In a car, there is a single brake pedal that controls the brakes on all four wheels. On a motorcycle, there are various braking systems in use that separately control the brakes on the front wheel and the brakes on the rear wheel. To control the brakes, a motorcycle has a front wheel brake lever located on the right handlebar grip and a rear wheel brake pedal. Modern bikes have disc brakes on the front wheel and either disc or drum brakes on the rear wheel.

The front brake is the most important brake on the motorcycle. It has about 70-80 percent of the total stopping force. On a motorcycle, riders use the two brakes together but favor the front brake in most situations. Beginning riders without training often use the rear brake and avoid the front brake.
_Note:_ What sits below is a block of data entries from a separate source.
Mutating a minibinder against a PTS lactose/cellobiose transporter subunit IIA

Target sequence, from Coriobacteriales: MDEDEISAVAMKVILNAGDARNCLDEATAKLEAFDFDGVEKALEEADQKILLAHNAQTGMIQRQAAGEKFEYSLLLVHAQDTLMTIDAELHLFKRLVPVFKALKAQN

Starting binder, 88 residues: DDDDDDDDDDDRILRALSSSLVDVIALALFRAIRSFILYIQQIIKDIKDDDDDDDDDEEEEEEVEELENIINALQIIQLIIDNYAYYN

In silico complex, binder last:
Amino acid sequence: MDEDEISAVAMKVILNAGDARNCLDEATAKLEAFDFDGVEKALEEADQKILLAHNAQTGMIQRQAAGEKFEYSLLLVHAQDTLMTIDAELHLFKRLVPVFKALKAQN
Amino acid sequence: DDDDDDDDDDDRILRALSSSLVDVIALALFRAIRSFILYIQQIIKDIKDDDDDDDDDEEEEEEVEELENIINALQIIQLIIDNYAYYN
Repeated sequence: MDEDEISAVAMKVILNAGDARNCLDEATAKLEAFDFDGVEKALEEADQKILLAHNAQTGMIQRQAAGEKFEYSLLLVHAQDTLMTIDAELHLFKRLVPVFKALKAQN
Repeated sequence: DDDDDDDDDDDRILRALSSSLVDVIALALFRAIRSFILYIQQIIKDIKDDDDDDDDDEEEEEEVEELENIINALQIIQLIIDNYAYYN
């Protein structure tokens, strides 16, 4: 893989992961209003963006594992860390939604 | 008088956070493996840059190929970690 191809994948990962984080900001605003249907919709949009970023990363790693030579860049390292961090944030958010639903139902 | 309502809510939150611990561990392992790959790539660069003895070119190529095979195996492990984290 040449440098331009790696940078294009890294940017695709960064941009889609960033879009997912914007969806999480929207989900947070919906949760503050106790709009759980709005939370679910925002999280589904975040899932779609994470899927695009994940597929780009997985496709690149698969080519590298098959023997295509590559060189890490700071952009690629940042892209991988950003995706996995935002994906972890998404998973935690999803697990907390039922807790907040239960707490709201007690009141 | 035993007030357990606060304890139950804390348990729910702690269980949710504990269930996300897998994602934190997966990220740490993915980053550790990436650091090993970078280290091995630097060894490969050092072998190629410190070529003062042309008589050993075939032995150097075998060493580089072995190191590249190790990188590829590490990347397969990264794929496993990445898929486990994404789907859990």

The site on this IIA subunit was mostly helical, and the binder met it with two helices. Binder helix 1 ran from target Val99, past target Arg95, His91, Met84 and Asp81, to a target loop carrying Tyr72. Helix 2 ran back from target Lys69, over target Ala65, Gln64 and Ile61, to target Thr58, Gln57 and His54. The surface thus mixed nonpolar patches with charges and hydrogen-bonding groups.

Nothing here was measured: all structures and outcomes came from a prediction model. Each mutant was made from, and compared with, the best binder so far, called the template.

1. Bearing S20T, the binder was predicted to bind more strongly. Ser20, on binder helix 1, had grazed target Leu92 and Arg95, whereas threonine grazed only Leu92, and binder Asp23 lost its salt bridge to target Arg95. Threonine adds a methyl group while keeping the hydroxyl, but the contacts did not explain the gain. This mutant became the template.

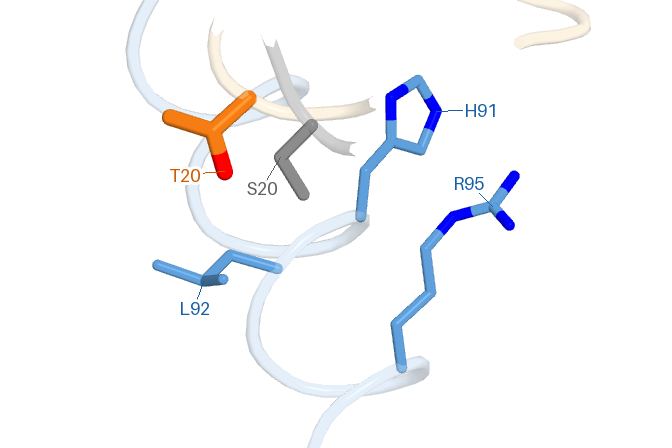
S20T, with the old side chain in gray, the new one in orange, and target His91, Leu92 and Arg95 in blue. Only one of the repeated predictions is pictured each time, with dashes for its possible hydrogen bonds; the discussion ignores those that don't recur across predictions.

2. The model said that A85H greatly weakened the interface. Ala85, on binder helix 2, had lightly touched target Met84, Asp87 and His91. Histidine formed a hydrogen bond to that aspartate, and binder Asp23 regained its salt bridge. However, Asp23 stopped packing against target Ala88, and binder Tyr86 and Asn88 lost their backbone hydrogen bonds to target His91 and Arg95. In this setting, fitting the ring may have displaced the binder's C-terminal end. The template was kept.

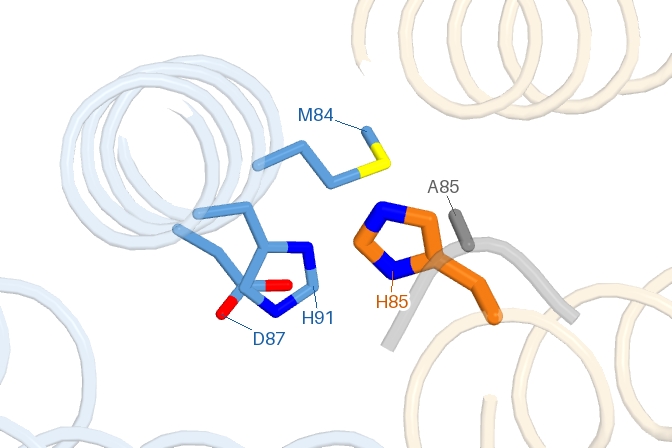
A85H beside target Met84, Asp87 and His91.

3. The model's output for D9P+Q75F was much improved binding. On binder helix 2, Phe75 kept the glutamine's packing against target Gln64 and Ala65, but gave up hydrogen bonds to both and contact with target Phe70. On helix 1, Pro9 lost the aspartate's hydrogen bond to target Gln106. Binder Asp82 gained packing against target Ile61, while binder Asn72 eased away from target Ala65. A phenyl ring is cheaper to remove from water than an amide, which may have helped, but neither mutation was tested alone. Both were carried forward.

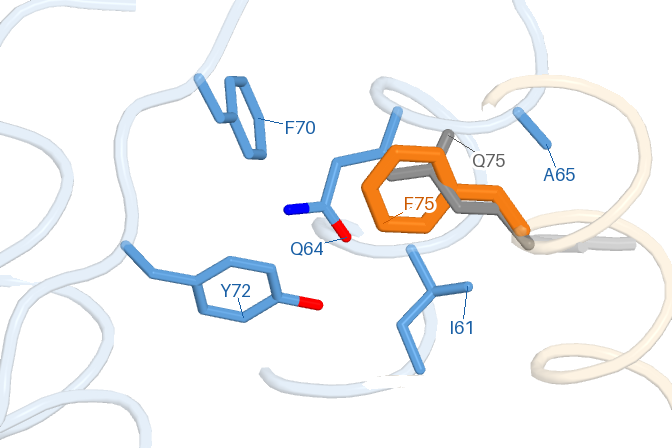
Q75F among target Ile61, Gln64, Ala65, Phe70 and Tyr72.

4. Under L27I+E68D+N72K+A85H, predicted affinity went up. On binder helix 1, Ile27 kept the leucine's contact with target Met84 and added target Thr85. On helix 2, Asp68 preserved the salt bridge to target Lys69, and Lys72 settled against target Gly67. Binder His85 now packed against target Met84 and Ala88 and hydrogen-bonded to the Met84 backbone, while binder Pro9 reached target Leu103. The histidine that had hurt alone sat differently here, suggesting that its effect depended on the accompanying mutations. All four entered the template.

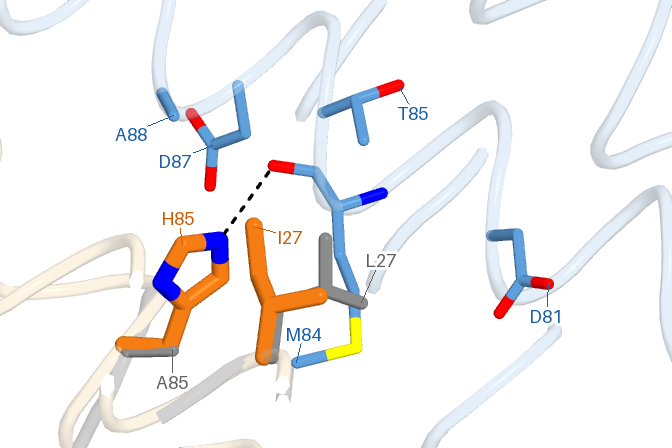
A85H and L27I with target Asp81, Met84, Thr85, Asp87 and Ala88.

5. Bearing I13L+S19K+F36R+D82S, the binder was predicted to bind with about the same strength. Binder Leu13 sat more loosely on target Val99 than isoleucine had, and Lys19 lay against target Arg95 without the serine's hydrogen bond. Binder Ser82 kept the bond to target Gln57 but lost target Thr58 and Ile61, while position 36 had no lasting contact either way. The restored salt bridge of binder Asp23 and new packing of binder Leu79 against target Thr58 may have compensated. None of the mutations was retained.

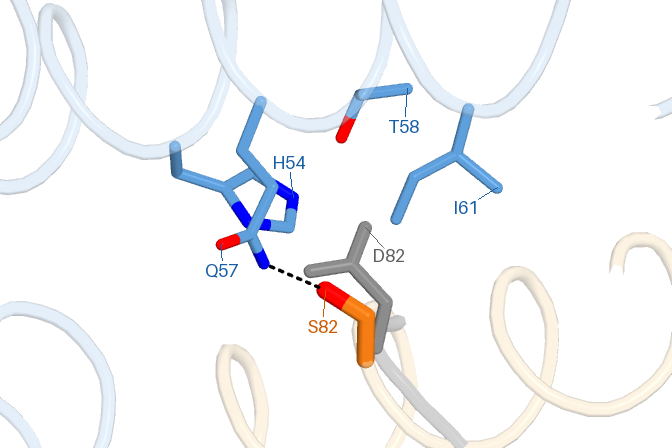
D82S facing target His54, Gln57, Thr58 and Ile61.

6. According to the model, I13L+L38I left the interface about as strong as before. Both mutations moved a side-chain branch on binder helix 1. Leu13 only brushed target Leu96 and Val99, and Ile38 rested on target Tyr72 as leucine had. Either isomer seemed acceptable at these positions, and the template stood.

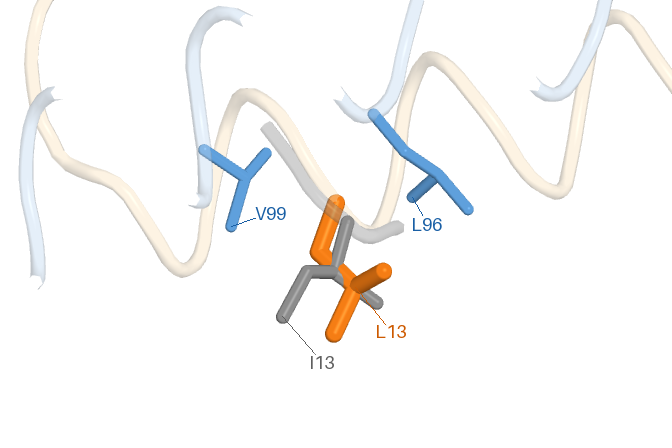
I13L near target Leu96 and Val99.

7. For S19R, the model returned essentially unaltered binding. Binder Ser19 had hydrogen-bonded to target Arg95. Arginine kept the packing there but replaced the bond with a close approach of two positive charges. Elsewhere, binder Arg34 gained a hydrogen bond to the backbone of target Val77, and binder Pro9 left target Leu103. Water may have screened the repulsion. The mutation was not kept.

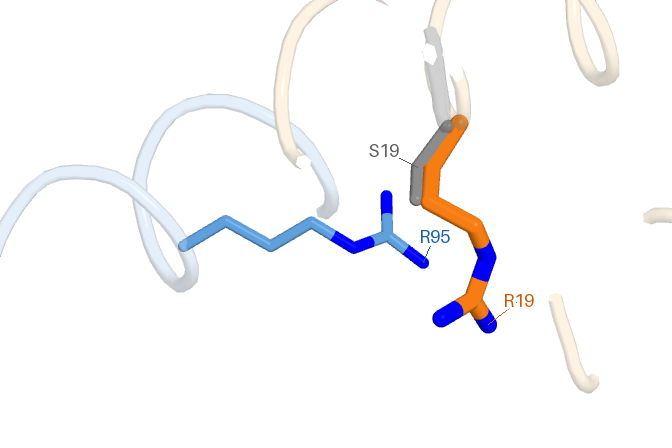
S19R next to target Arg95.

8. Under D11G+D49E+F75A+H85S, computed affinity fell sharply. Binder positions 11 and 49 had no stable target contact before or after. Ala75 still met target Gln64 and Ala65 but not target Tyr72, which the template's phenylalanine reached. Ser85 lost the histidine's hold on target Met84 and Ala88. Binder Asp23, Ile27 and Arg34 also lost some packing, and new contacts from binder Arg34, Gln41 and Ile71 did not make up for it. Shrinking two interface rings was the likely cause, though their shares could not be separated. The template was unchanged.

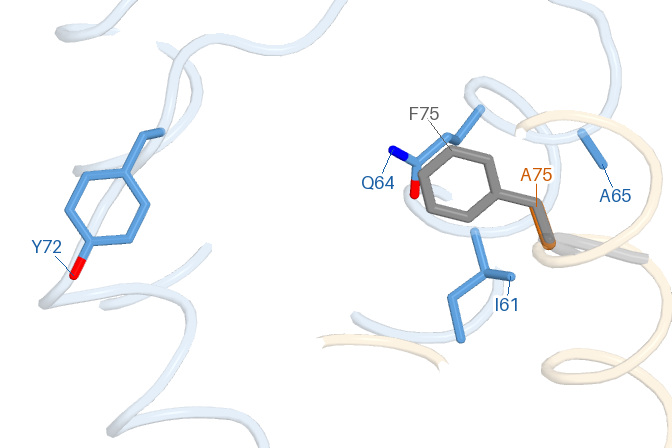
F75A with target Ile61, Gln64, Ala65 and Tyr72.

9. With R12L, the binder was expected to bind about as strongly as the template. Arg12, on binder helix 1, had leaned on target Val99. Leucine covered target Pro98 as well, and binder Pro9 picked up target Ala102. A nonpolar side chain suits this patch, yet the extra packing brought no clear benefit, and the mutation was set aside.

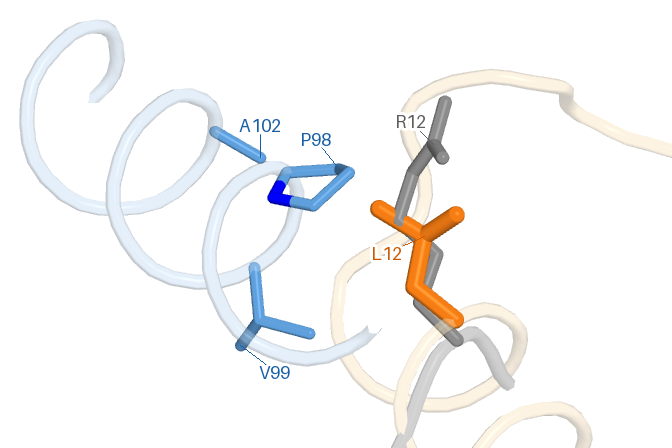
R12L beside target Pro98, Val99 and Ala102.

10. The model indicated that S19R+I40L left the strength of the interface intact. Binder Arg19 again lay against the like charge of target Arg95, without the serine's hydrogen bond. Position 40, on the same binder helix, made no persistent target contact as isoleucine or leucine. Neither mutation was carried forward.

The result is a significantly increased distance to get the bike stopped.

Some bikes have Linked Braking Systems (LBS) where squeezing the front brake lever activates a portion of the front braking action and also activates a portion of the braking action on the rear disc brake. (Some examples are the Honda Gold Wing 1800 and Honda ST1300.) The Honda Gold Wing 1500 has a Unified Braking System (UBS) where the front brake lever controls the right front disc brake only while depressing the rear brake pedal applies the left front disc brake as well as the rear disc brake.) Also, optional ABS brakes are used on bikes, as in cars, to stop the bike without locking the wheels on slick surfaces.
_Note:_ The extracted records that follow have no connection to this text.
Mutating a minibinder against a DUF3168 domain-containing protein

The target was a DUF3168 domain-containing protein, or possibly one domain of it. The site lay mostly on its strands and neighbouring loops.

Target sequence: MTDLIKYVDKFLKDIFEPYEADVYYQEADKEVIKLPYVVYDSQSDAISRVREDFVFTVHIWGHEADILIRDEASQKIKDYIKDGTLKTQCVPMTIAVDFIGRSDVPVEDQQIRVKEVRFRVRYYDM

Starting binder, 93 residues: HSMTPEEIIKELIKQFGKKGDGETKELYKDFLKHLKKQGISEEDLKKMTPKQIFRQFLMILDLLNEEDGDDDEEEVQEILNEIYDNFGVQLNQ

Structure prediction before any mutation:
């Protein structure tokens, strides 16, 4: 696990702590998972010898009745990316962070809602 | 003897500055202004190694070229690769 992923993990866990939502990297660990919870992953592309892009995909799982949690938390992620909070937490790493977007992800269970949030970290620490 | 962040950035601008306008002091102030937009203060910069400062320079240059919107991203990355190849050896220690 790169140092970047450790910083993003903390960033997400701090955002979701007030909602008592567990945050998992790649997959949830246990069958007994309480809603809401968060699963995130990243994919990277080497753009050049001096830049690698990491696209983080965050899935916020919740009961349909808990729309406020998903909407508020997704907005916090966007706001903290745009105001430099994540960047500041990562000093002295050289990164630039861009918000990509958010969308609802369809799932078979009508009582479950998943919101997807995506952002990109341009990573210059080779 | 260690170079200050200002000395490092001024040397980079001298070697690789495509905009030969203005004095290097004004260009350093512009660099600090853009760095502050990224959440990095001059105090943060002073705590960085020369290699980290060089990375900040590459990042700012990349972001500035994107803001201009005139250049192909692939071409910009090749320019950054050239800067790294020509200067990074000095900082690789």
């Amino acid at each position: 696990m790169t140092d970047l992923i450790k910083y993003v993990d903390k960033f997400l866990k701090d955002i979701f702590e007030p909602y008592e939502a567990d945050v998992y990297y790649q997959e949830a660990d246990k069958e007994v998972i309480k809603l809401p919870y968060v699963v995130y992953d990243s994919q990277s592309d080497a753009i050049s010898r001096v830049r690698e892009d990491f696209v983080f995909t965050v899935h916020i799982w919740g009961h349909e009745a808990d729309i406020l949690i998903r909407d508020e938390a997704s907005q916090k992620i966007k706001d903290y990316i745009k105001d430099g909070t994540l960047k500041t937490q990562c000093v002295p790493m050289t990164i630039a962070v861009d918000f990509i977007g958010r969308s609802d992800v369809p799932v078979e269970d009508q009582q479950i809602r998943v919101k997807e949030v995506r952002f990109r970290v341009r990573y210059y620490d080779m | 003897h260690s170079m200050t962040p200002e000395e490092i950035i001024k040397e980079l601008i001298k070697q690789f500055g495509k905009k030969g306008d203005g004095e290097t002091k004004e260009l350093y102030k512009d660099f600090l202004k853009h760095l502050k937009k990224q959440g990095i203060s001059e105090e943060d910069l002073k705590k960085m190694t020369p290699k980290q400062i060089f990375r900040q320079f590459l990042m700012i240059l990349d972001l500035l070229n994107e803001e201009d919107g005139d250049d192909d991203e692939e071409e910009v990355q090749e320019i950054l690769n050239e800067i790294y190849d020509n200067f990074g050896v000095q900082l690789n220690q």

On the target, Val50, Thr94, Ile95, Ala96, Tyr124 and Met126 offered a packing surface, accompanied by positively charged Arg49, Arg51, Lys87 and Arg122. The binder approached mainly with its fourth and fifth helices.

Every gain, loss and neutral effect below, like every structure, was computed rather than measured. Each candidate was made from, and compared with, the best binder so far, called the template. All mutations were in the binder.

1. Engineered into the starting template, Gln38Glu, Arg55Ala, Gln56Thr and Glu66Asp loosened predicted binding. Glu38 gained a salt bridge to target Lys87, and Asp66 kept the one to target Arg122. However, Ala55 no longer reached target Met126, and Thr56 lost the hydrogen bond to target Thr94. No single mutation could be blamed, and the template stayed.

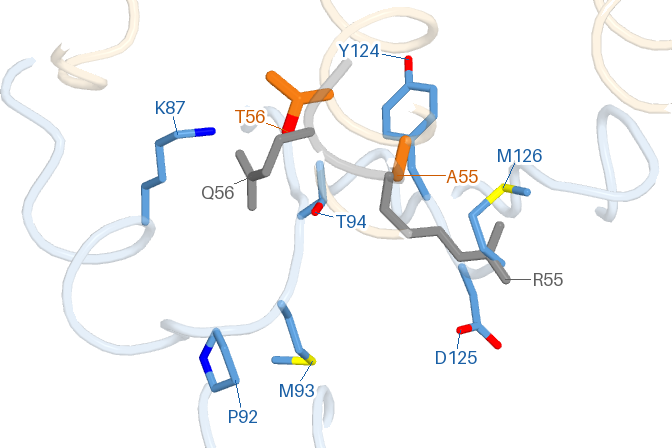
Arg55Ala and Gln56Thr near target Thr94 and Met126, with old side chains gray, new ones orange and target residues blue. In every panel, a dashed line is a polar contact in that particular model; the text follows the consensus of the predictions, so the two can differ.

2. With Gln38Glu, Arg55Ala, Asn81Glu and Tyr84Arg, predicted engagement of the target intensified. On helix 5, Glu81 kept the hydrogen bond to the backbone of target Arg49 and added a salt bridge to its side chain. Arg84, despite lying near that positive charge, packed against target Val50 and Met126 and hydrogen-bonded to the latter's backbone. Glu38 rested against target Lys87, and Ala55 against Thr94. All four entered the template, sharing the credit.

4. The Rear Brake is Controlled by the Right Foot

In a car, there is a single brake pedal that controls the brakes on all four wheels. On a motorcycle, there are various braking systems in use that separately control the brakes on the front wheel and the brakes on the rear wheel. To do this, a motorcycle has a front wheel brake lever and a rear wheel brake pedal.

The rear wheel brake on a motorcycle can be either disc or drum with most modern bikes using disc brakes. The rear wheel brake has its own master cylinder and associated foot pedal on the right side of the bike. Of all the controls used to operate a motorcycle, the rear wheel brake, controlled by a brake pedal on the right side of the bike, is most like the brake pedal on a car. For that reason, many beginning riders tend to favor the brake pedal thinking that it is all that is required to stop the motorcycle. Such is not the case since the front brake is the most important on the motorcycle. It has about 70-80 percent of the total stopping force. On a motorcycle, riders use the two brakes together but favor the front brake in most situations. Beginning riders without training often use the rear brake and avoid the front brake. The result is a significantly increased distance to get the bike stopped.

Bikes also may have systems where depressing the rear foot brake also activates a portion of the braking action on the front wheel. Also, optional ABS brakes are used on bikes, as in cars, to stop the bike without locking the wheels on slick surfaces.